_Exercise aim:_
Note the line where "Leu39Asn with target" appears in the data below; write it out exactly, along with every line that comes after it to the end.

··· Supplied records ···

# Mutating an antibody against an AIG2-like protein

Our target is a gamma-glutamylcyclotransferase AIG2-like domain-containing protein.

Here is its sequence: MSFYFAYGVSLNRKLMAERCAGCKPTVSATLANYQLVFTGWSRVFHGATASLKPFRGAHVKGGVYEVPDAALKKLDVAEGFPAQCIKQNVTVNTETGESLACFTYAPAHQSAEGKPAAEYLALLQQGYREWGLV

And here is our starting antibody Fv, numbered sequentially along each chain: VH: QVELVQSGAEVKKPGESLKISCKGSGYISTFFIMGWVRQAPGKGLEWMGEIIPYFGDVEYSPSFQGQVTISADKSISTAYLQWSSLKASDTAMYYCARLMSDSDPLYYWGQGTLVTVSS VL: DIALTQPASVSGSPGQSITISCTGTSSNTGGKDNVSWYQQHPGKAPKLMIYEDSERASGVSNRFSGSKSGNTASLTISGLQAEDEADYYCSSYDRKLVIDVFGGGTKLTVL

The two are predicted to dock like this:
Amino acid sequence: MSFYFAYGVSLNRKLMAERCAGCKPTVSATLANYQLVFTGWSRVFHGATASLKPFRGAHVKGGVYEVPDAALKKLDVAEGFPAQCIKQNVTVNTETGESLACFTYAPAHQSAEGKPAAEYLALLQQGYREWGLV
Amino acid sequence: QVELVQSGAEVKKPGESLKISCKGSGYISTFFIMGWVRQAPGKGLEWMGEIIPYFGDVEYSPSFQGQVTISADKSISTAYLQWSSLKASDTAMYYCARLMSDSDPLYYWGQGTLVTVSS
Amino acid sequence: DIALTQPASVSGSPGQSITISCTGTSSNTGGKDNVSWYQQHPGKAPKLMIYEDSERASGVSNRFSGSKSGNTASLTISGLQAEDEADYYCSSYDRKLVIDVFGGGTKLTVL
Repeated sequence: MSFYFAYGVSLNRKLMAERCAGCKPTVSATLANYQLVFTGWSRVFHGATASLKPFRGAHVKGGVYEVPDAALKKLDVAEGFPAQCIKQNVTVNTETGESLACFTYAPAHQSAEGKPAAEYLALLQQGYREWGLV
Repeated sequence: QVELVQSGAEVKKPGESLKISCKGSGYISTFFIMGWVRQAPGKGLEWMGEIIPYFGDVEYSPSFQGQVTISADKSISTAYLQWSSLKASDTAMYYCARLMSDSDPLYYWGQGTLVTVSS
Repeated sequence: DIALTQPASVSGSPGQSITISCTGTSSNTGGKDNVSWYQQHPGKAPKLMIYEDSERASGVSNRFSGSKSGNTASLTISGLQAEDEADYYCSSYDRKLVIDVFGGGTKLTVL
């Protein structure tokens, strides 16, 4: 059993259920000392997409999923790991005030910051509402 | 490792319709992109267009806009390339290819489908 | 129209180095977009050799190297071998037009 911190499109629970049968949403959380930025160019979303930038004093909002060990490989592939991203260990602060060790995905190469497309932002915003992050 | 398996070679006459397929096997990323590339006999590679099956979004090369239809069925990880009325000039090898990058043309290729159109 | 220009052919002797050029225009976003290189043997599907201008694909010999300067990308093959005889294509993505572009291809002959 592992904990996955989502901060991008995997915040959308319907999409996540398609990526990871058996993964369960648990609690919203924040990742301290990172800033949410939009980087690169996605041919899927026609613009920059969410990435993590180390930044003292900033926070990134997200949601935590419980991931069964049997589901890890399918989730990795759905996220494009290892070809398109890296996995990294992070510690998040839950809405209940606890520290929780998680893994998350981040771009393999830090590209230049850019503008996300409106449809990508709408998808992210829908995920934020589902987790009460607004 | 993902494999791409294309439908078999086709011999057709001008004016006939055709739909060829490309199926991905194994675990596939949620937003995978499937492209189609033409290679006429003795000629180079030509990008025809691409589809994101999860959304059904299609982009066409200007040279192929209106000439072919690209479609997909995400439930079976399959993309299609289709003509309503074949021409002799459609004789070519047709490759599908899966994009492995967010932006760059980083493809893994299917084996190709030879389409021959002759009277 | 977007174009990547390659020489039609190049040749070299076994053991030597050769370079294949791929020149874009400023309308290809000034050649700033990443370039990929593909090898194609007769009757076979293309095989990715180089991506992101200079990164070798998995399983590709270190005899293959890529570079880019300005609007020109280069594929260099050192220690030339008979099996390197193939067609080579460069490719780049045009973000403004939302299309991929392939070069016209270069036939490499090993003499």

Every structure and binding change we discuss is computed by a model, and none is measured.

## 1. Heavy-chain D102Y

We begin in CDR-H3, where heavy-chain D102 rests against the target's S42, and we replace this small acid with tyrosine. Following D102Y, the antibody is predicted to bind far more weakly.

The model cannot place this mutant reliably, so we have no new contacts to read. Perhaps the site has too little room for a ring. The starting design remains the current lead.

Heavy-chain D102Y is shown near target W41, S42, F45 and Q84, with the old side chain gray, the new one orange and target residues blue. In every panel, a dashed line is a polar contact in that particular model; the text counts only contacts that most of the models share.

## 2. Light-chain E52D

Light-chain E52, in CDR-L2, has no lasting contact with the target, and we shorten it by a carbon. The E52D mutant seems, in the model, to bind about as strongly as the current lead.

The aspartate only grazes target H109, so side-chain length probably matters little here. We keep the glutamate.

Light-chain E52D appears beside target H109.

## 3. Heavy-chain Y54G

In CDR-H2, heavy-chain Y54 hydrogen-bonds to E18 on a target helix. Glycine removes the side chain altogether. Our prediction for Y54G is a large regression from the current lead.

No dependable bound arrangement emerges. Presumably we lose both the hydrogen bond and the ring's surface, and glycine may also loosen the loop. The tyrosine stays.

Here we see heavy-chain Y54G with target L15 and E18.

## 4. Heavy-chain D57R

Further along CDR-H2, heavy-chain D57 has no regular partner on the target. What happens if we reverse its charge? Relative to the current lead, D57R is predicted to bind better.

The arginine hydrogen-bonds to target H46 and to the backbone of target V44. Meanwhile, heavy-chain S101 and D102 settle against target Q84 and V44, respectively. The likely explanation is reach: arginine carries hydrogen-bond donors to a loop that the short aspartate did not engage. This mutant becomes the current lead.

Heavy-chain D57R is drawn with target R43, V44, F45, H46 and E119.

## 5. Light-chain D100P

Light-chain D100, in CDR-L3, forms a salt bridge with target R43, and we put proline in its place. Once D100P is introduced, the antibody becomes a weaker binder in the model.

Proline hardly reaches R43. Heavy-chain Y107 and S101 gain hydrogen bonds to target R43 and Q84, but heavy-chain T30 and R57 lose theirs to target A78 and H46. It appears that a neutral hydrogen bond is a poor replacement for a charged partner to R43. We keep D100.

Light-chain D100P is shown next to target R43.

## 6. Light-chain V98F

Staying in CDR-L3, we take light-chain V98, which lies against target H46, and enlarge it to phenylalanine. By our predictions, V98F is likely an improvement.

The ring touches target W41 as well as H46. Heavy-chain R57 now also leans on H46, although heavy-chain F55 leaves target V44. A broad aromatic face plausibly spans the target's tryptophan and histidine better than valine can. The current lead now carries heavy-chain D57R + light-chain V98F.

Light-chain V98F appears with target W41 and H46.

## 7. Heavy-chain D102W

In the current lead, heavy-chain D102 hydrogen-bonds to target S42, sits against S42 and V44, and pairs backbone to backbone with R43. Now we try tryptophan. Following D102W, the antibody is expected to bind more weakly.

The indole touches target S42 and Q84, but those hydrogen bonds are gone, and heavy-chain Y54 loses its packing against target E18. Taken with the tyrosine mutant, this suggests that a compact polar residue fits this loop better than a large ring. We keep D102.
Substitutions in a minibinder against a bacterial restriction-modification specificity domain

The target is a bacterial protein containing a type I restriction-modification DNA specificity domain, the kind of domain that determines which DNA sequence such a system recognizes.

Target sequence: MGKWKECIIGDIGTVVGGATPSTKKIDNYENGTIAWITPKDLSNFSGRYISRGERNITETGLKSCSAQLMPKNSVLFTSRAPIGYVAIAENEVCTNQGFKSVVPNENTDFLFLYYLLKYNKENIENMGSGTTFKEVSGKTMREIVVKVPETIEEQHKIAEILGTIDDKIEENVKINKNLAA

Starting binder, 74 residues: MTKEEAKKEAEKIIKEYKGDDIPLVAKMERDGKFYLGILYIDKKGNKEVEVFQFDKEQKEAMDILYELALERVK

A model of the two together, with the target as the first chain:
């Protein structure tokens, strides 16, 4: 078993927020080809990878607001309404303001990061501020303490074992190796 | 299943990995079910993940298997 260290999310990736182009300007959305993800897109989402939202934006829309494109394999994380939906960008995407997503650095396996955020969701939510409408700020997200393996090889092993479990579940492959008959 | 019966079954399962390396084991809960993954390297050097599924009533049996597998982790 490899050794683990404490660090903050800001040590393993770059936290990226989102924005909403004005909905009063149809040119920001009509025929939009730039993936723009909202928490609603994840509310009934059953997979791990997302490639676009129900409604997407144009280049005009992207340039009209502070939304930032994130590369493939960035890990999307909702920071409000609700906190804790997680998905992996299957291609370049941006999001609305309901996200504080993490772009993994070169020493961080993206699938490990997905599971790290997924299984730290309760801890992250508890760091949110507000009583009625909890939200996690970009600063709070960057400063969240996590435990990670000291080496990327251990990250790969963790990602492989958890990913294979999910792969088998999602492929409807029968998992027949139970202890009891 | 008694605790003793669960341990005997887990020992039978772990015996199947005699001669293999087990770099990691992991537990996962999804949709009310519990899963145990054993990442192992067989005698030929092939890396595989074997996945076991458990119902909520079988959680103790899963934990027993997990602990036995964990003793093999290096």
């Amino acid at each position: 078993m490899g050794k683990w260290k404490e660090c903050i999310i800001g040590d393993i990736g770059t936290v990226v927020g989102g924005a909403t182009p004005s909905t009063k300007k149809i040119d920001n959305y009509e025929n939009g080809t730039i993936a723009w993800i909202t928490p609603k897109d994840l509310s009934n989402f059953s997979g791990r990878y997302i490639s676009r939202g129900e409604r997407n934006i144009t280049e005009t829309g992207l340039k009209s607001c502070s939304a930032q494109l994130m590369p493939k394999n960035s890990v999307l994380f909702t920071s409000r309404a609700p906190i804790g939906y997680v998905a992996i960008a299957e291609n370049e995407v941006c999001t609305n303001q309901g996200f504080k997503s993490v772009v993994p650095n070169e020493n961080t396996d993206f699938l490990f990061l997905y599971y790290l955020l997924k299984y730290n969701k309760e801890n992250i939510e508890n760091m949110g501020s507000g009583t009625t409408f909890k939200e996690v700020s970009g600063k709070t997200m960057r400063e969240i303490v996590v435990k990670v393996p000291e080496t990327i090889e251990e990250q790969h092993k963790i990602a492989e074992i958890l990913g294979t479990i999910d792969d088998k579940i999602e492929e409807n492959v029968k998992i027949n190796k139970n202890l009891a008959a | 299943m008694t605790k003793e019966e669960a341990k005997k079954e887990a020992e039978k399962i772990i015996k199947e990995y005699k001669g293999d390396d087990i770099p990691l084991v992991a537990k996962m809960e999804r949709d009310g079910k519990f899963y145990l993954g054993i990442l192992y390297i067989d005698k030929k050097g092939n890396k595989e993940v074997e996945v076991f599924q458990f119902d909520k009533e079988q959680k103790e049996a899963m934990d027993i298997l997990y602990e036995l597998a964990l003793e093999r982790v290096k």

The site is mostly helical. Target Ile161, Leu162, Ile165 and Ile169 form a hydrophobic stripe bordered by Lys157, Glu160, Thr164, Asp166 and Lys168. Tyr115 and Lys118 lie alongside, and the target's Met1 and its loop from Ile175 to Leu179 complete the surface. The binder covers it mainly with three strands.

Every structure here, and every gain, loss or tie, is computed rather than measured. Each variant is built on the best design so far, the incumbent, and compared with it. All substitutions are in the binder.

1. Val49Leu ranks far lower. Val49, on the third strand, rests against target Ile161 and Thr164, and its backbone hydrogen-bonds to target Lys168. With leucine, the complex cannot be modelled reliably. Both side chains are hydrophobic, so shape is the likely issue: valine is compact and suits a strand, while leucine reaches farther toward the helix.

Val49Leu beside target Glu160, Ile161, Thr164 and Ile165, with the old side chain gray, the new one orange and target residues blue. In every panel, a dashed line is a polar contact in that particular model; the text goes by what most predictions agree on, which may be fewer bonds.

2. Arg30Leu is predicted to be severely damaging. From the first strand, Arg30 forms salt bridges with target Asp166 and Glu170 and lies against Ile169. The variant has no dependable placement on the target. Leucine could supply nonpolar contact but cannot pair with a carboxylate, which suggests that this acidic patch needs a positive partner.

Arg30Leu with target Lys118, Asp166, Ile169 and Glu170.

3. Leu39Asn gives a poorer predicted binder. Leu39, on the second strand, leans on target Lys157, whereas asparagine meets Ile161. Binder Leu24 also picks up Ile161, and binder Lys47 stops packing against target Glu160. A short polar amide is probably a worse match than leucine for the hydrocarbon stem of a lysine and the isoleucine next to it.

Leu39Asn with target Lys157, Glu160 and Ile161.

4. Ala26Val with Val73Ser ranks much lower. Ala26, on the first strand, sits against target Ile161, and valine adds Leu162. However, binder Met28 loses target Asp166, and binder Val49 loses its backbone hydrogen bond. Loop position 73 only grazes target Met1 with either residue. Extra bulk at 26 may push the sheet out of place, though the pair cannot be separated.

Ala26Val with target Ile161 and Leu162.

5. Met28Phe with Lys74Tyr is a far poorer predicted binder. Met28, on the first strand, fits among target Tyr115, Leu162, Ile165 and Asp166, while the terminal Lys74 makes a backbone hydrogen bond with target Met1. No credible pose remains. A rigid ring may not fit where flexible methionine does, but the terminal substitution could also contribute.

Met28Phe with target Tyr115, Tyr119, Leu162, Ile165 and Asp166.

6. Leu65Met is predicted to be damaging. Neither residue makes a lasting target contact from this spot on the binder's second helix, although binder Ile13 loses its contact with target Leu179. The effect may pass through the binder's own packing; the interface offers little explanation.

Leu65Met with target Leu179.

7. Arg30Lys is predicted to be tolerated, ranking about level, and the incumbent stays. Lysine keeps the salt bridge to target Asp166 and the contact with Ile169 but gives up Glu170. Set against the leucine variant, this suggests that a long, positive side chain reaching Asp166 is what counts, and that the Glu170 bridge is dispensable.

···

_Problem solution:_
Leu39Asn with target Lys157, Glu160 and Ile161.

4. Ala26Val with Val73Ser ranks much lower. Ala26, on the first strand, sits against target Ile161, and valine adds Leu162. However, binder Met28 loses target Asp166, and binder Val49 loses its backbone hydrogen bond. Loop position 73 only grazes target Met1 with either residue. Extra bulk at 26 may push the sheet out of place, though the pair cannot be separated.

Ala26Val with target Ile161 and Leu162.

5. Met28Phe with Lys74Tyr is a far poorer predicted binder. Met28, on the first strand, fits among target Tyr115, Leu162, Ile165 and Asp166, while the terminal Lys74 makes a backbone hydrogen bond with target Met1. No credible pose remains. A rigid ring may not fit where flexible methionine does, but the terminal substitution could also contribute.

Met28Phe with target Tyr115, Tyr119, Leu162, Ile165 and Asp166.

6. Leu65Met is predicted to be damaging. Neither residue makes a lasting target contact from this spot on the binder's second helix, although binder Ile13 loses its contact with target Leu179. The effect may pass through the binder's own packing; the interface offers little explanation.

Leu65Met with target Leu179.

7. Arg30Lys is predicted to be tolerated, ranking about level, and the incumbent stays. Lysine keeps the salt bridge to target Asp166 and the contact with Ile169 but gives up Glu170. Set against the leucine variant, this suggests that a long, positive side chain reaching Asp166 is what counts, and that the Glu170 bridge is dispensable.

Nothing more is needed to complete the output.